Beneath this instruction is a listing. Transcribe from it only the stretch from the line with "The starting antibody" through the line with "Computed backbone of", both end lines included, exactly as written.

--- Materials provided ---

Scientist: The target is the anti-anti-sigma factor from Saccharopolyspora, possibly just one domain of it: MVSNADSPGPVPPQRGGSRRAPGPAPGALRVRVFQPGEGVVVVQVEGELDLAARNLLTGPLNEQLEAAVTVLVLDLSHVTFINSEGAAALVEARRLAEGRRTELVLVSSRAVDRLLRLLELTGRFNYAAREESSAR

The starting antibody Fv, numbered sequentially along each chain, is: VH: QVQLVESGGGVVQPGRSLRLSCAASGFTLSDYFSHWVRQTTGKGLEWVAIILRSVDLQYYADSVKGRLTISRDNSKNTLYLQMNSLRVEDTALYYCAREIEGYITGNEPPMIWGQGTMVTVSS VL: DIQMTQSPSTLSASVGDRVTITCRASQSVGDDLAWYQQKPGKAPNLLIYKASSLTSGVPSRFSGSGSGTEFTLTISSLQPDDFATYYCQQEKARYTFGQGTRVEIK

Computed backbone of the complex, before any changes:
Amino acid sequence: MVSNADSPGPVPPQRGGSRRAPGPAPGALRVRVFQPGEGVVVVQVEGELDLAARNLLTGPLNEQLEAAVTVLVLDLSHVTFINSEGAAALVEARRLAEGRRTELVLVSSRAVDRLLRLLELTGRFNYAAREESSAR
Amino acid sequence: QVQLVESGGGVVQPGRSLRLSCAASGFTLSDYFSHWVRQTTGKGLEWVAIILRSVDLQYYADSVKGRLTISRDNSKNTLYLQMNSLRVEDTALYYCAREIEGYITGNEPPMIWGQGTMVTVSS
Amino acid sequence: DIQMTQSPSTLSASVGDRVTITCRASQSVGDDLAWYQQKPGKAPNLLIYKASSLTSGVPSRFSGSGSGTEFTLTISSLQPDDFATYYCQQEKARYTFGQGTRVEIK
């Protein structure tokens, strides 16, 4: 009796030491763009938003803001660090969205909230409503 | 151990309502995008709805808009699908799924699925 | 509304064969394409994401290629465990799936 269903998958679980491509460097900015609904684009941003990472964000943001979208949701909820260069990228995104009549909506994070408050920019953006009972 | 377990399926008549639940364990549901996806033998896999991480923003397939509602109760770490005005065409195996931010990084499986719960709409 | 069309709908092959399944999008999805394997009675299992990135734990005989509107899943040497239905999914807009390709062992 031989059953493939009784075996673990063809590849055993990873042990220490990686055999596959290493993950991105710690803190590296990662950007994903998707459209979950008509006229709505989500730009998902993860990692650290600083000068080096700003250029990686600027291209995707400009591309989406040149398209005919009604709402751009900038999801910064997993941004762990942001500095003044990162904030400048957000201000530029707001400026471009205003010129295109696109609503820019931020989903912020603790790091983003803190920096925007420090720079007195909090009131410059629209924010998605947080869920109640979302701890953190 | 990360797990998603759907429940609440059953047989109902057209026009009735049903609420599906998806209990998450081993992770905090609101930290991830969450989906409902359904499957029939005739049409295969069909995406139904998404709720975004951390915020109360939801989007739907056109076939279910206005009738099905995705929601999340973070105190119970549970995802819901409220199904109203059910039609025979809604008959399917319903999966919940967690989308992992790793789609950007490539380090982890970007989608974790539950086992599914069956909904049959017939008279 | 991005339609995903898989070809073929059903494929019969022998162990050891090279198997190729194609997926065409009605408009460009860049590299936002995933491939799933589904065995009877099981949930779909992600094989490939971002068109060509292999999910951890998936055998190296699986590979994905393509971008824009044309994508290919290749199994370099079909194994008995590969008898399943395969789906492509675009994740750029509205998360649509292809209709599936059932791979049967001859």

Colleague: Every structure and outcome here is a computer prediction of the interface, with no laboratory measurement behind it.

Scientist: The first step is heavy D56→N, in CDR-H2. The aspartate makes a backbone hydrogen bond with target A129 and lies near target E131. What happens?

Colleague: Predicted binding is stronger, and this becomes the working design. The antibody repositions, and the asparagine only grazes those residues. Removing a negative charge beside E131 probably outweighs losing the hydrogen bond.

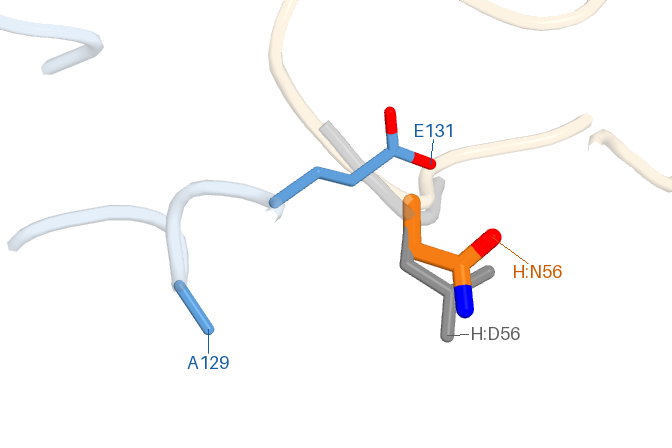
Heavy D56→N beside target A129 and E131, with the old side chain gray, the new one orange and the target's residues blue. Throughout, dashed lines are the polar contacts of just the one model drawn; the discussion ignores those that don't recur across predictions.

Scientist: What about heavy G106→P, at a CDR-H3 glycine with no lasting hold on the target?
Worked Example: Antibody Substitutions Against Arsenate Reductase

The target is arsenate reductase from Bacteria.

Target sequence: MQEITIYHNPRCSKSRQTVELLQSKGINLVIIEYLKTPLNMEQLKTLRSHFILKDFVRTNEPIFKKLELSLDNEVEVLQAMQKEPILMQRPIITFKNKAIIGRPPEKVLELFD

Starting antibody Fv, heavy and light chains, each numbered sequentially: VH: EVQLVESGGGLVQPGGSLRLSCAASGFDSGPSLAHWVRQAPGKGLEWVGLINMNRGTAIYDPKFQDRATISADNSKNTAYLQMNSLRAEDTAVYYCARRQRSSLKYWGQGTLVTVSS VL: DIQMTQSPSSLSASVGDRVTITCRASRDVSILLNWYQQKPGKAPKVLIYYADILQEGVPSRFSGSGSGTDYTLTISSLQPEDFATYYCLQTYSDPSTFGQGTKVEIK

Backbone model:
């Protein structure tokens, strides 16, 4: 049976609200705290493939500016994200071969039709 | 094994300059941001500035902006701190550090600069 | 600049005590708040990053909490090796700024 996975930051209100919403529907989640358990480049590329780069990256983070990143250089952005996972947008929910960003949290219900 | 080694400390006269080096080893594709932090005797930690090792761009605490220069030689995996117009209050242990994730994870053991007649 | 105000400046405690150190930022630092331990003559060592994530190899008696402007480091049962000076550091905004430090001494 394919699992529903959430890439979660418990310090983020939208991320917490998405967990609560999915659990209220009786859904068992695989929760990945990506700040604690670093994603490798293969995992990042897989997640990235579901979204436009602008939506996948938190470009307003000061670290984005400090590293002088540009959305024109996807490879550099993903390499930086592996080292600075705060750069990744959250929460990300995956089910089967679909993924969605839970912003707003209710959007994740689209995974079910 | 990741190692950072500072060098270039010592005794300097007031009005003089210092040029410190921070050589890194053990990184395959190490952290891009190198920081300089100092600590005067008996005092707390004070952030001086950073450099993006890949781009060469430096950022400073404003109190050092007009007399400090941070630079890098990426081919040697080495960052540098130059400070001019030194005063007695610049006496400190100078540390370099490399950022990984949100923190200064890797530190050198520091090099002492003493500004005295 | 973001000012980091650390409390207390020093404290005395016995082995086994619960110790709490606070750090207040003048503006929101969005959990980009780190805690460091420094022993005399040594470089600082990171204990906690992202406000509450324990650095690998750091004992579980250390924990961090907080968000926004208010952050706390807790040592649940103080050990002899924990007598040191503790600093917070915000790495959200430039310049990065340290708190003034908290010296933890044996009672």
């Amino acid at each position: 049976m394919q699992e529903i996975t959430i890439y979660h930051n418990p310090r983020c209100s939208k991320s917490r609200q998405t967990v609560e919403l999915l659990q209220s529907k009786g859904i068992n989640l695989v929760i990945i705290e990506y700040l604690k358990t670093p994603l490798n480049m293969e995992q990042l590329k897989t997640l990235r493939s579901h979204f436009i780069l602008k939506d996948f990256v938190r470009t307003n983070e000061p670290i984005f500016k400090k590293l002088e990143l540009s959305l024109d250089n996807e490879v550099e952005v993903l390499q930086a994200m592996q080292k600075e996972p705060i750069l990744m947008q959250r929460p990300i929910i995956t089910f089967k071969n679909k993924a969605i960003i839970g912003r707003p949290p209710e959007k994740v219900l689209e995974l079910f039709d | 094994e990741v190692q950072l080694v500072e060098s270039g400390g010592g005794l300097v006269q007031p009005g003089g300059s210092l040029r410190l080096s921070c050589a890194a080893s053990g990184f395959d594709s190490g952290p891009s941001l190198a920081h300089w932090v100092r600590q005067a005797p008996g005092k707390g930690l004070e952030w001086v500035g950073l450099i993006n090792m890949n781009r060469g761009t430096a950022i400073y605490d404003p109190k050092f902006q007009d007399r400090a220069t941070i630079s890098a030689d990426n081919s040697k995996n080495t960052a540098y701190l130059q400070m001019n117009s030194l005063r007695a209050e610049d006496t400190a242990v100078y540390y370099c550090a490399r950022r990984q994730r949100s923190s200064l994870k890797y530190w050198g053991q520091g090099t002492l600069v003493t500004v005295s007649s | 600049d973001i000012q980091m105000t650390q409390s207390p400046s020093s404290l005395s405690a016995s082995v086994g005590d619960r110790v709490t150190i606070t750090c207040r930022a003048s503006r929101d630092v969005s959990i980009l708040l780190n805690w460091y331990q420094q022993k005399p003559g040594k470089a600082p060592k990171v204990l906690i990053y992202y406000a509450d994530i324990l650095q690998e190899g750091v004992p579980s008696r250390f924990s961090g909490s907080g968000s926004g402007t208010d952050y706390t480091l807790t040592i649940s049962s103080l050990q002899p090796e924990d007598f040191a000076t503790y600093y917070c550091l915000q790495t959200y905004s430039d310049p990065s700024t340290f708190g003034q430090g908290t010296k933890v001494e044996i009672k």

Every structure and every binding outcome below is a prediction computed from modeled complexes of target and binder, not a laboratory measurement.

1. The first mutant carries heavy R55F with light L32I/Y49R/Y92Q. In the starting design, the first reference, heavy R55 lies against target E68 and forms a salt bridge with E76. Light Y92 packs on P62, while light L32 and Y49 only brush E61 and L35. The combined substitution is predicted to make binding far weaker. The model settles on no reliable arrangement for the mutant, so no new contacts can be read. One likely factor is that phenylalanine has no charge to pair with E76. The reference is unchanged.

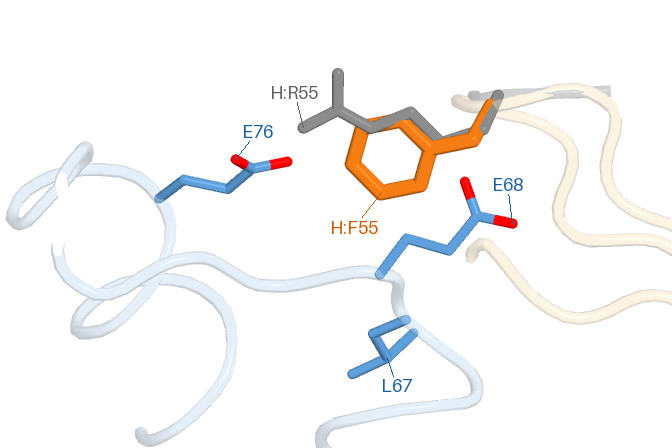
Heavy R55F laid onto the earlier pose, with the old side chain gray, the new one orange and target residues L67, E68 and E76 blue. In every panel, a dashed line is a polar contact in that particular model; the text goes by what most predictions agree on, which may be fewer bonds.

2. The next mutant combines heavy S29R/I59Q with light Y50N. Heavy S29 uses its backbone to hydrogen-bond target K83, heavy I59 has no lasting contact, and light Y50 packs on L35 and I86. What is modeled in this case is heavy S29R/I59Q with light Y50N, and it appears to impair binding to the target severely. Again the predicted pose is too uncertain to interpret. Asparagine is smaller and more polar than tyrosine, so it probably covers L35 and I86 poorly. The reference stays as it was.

---

* Result of the task:
The starting antibody Fv, numbered sequentially along each chain, is: VH: QVQLVESGGGVVQPGRSLRLSCAASGFTLSDYFSHWVRQTTGKGLEWVAIILRSVDLQYYADSVKGRLTISRDNSKNTLYLQMNSLRVEDTALYYCAREIEGYITGNEPPMIWGQGTMVTVSS VL: DIQMTQSPSTLSASVGDRVTITCRASQSVGDDLAWYQQKPGKAPNLLIYKASSLTSGVPSRFSGSGSGTEFTLTISSLQPDDFATYYCQQEKARYTFGQGTRVEIK

Computed backbone of the complex, before any changes:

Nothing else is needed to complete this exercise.